_About this exercise_: What lines of the data hold the string "that"? Pull each one out.

_Dataset records_:
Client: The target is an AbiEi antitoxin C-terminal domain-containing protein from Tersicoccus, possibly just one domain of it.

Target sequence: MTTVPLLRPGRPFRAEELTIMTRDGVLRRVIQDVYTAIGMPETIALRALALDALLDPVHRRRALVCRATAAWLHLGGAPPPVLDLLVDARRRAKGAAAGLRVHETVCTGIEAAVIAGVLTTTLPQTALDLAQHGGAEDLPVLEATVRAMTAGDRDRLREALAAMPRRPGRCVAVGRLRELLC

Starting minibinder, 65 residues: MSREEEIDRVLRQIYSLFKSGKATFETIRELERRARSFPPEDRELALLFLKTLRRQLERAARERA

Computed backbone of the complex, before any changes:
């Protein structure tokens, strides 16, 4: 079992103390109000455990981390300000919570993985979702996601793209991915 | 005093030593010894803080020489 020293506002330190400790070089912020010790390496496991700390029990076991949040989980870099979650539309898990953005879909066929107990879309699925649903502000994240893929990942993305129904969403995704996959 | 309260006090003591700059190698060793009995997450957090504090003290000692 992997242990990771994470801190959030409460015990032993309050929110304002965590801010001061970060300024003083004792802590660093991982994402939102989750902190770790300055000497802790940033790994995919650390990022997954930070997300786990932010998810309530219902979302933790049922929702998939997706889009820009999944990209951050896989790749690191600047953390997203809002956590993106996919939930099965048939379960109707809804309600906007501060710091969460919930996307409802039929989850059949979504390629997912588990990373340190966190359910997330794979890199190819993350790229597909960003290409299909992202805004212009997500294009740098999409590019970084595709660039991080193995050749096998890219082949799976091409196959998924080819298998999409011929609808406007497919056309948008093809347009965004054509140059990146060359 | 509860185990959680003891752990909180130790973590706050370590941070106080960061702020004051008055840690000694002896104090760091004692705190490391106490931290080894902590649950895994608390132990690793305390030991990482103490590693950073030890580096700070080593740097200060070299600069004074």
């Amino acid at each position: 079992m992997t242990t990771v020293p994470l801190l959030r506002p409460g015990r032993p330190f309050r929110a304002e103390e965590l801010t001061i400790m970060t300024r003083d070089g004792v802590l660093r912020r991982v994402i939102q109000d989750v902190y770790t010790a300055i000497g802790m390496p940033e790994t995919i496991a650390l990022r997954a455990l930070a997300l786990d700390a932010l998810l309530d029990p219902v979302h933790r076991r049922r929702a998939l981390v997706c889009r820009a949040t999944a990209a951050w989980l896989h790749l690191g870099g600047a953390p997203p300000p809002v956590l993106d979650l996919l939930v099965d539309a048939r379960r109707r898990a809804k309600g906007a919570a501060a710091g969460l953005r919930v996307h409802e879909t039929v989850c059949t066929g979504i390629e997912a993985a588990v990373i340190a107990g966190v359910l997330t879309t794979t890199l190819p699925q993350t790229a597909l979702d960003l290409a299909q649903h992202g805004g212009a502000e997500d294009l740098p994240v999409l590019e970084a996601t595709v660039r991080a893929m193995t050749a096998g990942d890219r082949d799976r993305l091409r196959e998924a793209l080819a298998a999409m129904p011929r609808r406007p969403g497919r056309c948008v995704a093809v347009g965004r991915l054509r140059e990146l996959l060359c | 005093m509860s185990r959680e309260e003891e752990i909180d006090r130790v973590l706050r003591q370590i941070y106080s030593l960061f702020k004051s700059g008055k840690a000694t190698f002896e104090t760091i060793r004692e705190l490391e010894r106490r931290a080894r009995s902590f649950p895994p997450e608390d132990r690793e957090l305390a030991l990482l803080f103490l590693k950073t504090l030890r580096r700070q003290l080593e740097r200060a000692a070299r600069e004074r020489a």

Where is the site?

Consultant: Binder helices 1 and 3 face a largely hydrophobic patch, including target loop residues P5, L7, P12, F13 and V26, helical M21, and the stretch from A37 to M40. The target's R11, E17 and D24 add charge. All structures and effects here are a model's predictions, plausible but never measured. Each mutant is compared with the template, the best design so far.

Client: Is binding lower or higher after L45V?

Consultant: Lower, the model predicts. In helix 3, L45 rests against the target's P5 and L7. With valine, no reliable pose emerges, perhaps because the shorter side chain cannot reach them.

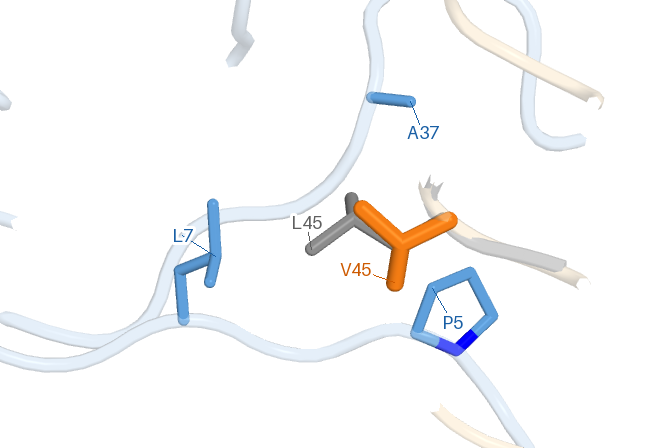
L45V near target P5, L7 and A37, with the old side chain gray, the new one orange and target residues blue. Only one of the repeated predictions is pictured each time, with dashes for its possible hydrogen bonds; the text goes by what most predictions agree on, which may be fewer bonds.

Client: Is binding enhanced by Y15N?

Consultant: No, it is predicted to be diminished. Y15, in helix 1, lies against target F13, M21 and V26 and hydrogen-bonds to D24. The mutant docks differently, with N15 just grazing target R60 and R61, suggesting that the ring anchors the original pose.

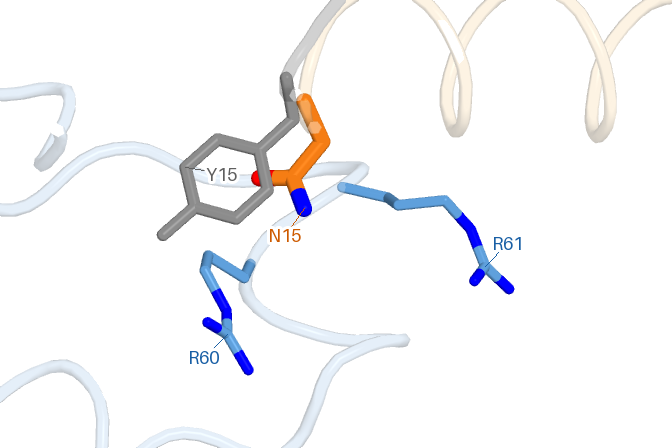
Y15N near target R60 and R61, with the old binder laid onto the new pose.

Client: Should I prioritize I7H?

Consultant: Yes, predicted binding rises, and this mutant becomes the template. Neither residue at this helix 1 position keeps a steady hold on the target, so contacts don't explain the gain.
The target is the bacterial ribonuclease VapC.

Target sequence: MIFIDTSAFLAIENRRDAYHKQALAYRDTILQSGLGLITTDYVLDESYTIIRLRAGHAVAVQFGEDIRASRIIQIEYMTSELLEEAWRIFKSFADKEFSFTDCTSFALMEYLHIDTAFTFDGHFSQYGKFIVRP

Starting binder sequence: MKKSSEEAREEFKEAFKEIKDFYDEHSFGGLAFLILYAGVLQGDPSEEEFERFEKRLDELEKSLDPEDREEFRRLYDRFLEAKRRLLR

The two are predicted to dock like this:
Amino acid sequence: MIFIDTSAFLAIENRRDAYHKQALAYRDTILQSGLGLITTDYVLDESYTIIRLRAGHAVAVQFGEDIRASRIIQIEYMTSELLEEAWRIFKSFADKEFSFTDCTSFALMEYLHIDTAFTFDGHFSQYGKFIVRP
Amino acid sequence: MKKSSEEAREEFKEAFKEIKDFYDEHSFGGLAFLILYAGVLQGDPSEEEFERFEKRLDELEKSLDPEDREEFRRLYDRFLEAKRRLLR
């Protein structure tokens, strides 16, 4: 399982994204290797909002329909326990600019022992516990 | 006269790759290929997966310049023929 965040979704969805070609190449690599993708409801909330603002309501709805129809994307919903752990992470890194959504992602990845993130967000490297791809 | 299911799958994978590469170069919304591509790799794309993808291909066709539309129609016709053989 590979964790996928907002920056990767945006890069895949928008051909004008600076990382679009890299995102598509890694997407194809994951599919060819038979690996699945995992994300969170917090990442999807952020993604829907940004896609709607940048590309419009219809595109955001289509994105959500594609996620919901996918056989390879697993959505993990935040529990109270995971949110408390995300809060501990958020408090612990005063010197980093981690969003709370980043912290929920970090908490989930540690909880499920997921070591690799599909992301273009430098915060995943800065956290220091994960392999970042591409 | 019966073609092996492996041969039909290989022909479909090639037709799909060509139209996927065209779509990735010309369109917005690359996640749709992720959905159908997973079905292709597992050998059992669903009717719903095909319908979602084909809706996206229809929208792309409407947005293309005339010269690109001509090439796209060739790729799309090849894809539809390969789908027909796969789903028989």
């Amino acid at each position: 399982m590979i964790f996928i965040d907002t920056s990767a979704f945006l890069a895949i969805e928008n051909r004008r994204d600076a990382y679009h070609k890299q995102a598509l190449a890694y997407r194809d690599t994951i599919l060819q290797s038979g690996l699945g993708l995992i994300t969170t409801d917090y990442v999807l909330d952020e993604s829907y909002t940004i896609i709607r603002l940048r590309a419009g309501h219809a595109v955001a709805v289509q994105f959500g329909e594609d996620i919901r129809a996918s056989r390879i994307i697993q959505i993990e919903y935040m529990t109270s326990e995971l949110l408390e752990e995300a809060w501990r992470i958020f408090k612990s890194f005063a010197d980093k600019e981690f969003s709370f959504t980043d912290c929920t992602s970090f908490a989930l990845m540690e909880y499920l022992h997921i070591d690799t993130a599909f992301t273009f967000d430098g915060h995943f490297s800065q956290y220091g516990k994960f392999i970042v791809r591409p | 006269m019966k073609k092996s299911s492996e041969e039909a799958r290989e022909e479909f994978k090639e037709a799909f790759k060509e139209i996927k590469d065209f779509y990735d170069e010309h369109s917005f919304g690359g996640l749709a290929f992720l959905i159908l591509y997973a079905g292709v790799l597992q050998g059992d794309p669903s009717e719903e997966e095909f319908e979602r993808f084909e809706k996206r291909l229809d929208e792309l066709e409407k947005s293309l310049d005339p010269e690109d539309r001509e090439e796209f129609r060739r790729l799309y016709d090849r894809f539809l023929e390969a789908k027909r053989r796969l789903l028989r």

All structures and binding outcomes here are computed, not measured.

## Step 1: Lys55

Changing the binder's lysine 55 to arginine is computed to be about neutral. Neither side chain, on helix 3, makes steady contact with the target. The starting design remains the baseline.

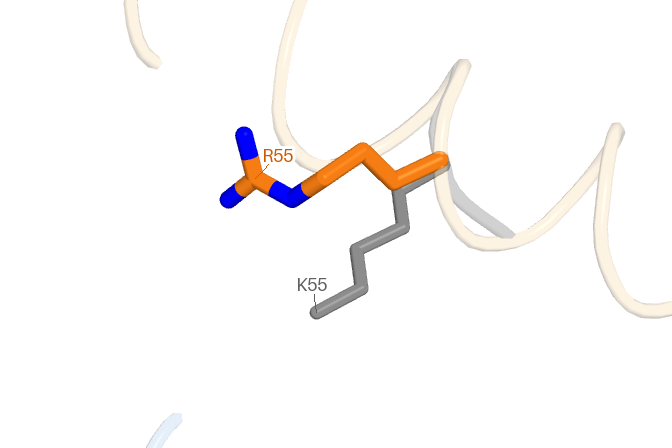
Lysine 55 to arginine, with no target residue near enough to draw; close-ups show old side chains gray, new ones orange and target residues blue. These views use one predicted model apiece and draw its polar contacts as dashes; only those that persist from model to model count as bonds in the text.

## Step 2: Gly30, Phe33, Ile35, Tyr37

_Answer_:
Consultant: No, it is predicted to be diminished. Y15, in helix 1, lies against target F13, M21 and V26 and hydrogen-bonds to D24. The mutant docks differently, with N15 just grazing target R60 and R61, suggesting that the ring anchors the original pose.
Lysine 55 to arginine, with no target residue near enough to draw; close-ups show old side chains gray, new ones orange and target residues blue. These views use one predicted model apiece and draw its polar contacts as dashes; only those that persist from model to model count as bonds in the text.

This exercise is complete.